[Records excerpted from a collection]
---

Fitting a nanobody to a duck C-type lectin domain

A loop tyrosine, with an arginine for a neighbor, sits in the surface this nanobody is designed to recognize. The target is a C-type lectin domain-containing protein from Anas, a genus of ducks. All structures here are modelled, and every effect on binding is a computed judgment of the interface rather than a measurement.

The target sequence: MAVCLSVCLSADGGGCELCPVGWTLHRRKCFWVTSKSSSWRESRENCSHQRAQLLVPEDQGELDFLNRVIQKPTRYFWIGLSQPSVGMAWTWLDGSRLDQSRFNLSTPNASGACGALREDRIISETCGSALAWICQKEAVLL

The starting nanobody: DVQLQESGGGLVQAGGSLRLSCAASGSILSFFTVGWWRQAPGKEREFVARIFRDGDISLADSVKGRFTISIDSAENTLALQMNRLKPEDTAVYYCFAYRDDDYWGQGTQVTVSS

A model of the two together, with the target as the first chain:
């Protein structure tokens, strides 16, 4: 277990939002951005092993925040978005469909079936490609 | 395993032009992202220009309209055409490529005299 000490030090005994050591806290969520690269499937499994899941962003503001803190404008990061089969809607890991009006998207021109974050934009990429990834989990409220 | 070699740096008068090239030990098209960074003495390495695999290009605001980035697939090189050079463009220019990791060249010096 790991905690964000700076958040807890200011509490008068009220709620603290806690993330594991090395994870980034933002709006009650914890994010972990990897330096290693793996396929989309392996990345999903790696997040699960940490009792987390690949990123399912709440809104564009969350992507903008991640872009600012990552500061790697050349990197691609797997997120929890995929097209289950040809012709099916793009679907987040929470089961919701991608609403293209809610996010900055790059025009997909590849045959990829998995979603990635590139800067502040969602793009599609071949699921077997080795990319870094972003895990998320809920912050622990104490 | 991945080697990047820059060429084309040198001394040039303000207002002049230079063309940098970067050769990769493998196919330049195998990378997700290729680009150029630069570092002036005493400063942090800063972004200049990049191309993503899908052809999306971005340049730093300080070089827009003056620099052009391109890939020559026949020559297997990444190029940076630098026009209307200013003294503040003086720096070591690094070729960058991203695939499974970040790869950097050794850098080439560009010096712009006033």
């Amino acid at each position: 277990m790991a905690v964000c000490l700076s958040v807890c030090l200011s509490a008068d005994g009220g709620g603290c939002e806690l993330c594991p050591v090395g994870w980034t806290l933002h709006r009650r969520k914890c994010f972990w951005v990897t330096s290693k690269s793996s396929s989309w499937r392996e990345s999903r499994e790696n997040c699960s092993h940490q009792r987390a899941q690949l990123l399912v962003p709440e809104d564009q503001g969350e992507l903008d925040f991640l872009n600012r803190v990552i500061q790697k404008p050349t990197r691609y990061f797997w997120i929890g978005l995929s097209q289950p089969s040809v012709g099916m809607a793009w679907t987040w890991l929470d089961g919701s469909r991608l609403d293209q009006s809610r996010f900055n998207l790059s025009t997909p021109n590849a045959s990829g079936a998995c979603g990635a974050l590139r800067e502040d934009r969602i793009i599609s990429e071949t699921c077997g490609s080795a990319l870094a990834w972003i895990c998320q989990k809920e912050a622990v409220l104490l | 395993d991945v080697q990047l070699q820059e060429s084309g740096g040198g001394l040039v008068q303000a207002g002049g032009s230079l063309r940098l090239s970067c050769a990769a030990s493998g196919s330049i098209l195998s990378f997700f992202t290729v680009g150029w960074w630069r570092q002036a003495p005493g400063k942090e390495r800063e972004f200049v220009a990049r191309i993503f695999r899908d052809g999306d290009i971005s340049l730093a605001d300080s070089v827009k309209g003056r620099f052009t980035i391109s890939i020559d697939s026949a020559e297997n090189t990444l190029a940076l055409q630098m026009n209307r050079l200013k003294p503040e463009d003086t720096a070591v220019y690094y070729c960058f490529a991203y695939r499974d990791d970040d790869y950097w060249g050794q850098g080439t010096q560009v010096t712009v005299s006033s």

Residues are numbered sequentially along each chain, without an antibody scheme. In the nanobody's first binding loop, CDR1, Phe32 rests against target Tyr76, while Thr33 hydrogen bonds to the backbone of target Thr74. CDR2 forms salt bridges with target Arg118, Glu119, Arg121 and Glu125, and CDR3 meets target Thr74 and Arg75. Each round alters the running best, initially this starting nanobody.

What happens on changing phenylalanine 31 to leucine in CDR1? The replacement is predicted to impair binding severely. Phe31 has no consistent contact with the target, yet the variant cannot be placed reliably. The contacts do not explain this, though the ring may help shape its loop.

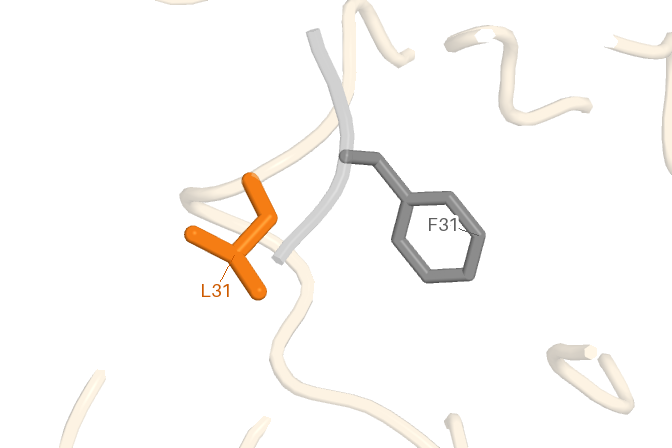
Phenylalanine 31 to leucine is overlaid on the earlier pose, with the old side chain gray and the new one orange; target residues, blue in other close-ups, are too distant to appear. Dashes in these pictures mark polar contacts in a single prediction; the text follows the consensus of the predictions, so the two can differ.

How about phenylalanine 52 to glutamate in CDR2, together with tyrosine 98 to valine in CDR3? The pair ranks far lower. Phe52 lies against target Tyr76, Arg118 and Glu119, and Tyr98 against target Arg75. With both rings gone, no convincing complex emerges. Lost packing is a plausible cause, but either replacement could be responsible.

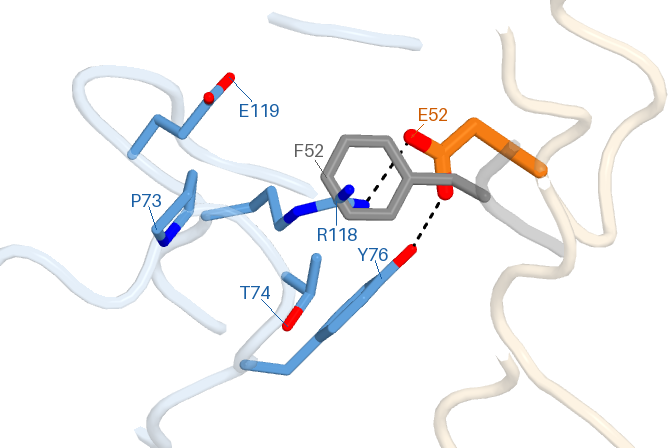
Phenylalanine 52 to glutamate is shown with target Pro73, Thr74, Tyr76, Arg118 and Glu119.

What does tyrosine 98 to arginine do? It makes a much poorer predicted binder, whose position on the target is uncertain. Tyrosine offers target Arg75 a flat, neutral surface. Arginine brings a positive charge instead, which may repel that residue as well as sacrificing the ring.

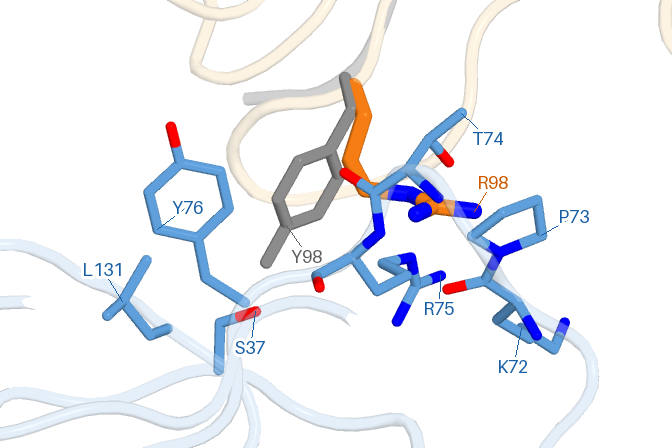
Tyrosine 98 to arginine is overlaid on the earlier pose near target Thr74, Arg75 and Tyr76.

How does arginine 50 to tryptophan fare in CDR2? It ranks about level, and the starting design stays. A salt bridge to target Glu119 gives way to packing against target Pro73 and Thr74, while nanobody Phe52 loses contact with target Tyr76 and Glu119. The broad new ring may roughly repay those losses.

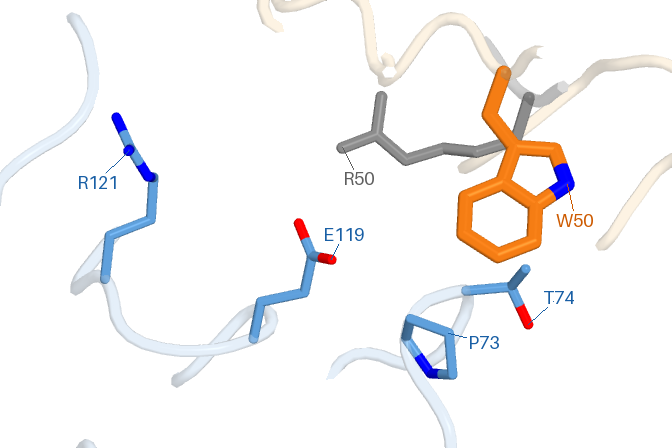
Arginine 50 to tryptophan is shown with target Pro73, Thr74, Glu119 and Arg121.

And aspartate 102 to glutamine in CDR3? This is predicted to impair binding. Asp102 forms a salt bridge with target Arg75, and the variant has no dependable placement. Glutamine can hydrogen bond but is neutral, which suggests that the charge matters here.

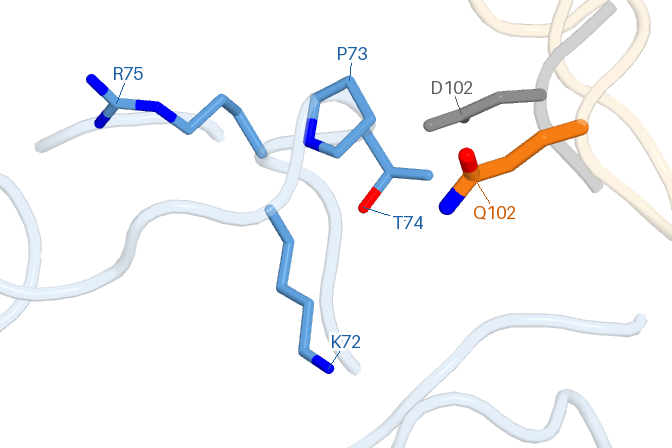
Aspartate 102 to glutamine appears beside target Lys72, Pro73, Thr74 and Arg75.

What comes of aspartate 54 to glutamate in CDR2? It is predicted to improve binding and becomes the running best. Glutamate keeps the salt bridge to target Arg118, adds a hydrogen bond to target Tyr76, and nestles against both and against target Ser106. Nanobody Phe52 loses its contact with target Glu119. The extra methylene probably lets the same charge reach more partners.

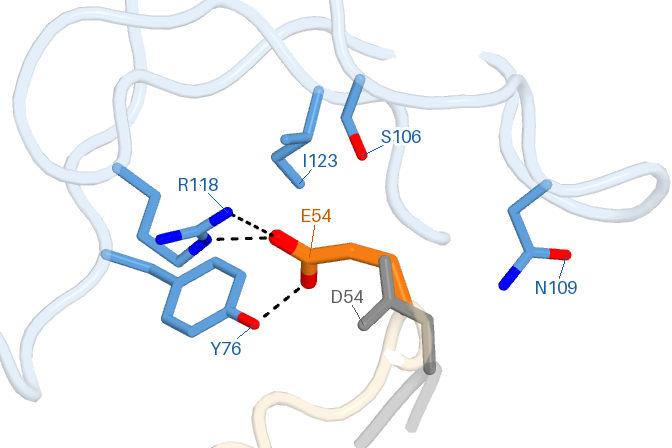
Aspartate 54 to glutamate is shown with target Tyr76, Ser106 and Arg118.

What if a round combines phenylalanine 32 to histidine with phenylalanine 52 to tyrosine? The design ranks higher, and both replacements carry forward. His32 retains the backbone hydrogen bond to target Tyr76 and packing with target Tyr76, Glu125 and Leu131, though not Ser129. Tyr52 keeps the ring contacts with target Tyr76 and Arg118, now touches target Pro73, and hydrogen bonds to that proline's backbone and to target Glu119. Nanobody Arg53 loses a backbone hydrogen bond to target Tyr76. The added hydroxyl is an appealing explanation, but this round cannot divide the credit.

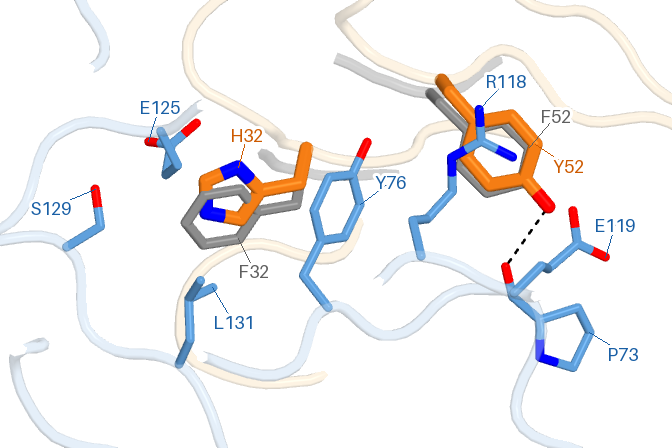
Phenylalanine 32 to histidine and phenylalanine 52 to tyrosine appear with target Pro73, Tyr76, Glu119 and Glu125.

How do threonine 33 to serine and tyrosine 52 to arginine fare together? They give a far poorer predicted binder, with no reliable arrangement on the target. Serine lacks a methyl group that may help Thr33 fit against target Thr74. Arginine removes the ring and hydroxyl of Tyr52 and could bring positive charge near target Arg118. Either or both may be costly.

---

**DIRECTIONS:**
Starting at the first line of the records above, please copy each line exactly until you reach the line containing "A model of the". Include that line and stop there.

**EXERCISE RESPONSE:**
Fitting a nanobody to a duck C-type lectin domain

A loop tyrosine, with an arginine for a neighbor, sits in the surface this nanobody is designed to recognize. The target is a C-type lectin domain-containing protein from Anas, a genus of ducks. All structures here are modelled, and every effect on binding is a computed judgment of the interface rather than a measurement.

The target sequence: MAVCLSVCLSADGGGCELCPVGWTLHRRKCFWVTSKSSSWRESRENCSHQRAQLLVPEDQGELDFLNRVIQKPTRYFWIGLSQPSVGMAWTWLDGSRLDQSRFNLSTPNASGACGALREDRIISETCGSALAWICQKEAVLL

The starting nanobody: DVQLQESGGGLVQAGGSLRLSCAASGSILSFFTVGWWRQAPGKEREFVARIFRDGDISLADSVKGRFTISIDSAENTLALQMNRLKPEDTAVYYCFAYRDDDYWGQGTQVTVSS

A model of the two together, with the target as the first chain:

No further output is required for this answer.